═════ RAW DATA
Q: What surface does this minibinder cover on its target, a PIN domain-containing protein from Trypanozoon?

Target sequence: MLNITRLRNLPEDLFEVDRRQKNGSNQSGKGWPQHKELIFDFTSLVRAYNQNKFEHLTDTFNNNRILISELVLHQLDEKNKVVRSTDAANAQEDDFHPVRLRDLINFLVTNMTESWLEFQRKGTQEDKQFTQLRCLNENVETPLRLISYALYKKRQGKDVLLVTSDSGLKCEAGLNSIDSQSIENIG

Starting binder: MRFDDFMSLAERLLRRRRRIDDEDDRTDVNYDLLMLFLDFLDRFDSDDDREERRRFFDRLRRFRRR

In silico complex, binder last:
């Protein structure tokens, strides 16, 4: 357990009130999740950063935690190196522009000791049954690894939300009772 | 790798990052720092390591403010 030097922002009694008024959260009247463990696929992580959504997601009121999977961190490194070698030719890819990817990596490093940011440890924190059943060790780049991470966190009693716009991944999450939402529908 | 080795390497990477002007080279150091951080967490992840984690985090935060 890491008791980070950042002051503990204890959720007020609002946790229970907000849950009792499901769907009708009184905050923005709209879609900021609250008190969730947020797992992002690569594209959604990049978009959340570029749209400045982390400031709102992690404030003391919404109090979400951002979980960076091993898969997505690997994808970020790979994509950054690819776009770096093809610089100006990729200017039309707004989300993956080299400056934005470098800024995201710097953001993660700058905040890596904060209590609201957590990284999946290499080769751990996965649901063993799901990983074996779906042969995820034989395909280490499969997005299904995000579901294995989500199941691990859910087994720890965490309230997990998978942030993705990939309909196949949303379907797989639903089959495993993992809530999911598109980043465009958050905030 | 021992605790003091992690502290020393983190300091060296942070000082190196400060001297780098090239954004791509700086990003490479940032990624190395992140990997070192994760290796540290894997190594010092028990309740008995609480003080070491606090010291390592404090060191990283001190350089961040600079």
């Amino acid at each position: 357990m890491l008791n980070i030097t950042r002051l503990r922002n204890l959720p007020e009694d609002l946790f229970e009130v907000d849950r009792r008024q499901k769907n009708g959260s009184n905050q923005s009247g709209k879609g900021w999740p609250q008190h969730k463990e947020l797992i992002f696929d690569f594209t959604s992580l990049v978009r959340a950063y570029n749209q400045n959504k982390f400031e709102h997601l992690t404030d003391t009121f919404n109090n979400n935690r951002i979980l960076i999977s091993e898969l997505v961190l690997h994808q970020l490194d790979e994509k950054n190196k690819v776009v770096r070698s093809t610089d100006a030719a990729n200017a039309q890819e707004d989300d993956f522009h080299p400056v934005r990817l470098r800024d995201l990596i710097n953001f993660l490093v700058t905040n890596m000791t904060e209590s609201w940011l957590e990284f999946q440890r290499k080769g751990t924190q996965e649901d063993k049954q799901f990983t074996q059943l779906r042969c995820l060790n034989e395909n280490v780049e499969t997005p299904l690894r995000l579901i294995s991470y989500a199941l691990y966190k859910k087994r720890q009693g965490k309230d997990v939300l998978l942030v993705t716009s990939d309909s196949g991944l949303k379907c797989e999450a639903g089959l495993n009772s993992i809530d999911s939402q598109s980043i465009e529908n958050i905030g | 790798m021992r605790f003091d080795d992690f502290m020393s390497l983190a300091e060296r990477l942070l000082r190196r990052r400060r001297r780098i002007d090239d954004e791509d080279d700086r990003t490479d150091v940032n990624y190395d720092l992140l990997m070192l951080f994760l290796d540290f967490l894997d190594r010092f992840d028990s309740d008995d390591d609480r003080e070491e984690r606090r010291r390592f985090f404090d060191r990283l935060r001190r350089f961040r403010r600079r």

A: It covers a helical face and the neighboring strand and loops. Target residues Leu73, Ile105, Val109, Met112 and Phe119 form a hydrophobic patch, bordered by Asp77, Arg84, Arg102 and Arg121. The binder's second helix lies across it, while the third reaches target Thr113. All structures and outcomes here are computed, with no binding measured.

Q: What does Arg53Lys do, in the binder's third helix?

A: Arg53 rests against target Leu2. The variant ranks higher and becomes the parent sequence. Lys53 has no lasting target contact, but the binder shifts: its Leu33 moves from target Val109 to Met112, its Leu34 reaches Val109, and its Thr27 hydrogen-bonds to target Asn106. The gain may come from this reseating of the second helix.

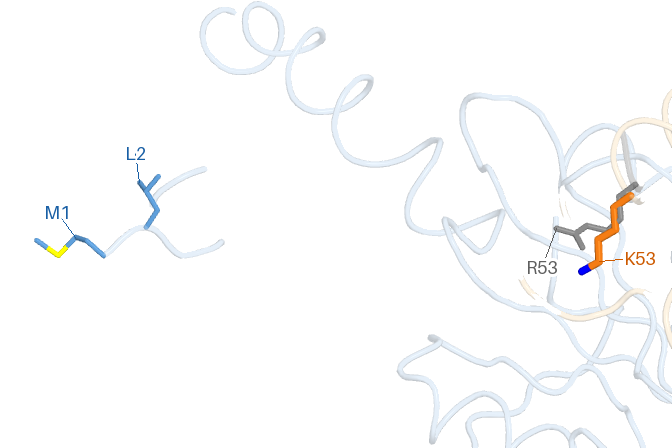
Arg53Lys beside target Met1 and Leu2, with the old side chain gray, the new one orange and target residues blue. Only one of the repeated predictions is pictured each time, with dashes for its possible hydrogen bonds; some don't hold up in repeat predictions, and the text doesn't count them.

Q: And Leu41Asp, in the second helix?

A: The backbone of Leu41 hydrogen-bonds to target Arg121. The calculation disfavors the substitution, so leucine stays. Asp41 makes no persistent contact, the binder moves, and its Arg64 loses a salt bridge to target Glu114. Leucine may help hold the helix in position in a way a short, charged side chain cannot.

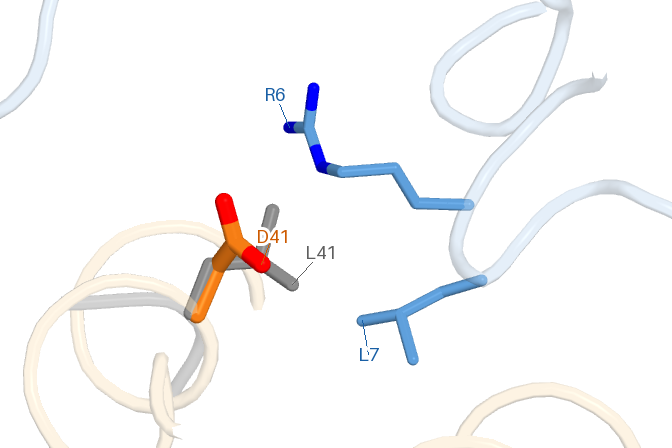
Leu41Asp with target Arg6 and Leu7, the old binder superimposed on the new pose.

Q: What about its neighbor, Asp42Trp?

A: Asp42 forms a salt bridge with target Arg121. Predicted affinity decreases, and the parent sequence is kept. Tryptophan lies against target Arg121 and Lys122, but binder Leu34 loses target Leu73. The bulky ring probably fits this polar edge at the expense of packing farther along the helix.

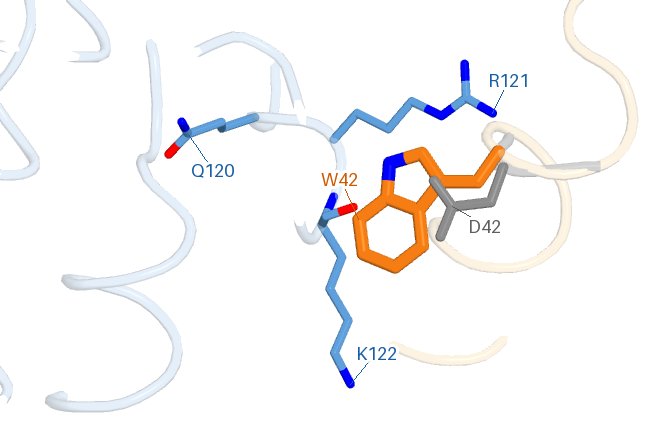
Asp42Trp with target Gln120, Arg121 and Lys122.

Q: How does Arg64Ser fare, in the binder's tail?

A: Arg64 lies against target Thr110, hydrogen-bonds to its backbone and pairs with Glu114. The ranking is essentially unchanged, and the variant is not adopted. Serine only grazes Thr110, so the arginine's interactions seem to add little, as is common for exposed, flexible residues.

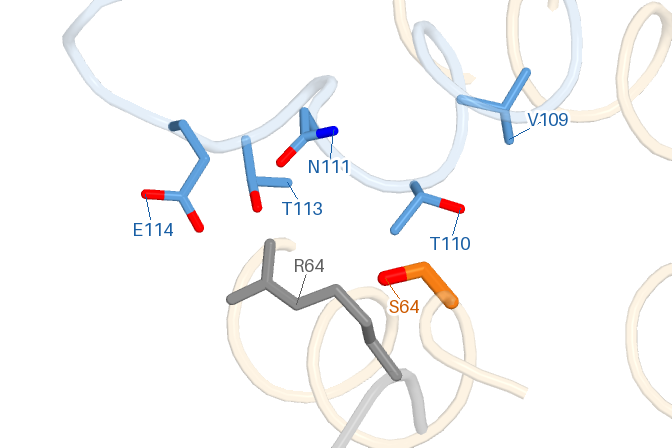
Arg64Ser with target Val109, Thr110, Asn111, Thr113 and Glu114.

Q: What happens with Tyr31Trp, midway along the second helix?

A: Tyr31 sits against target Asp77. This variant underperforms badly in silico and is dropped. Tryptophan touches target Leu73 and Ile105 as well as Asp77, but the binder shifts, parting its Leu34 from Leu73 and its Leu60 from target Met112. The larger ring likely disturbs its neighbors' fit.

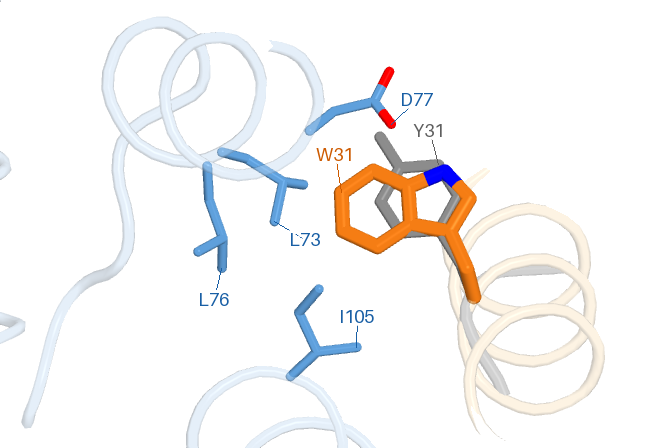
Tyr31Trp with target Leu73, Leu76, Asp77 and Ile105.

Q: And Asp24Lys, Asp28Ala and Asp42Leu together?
══════════
*DIRECTIONS FOR THIS TASK:*
Gather and copy every line of the data in which the string "lies" is found.

*WRITTEN REPLY:*
A: It covers a helical face and the neighboring strand and loops. Target residues Leu73, Ile105, Val109, Met112 and Phe119 form a hydrophobic patch, bordered by Asp77, Arg84, Arg102 and Arg121. The binder's second helix lies across it, while the third reaches target Thr113. All structures and outcomes here are computed, with no binding measured.
A: Asp42 forms a salt bridge with target Arg121. Predicted affinity decreases, and the parent sequence is kept. Tryptophan lies against target Arg121 and Lys122, but binder Leu34 loses target Leu73. The bulky ring probably fits this polar edge at the expense of packing farther along the helix.
A: Arg64 lies against target Thr110, hydrogen-bonds to its backbone and pairs with Glu114. The ranking is essentially unchanged, and the variant is not adopted. Serine only grazes Thr110, so the arginine's interactions seem to add little, as is common for exposed, flexible residues.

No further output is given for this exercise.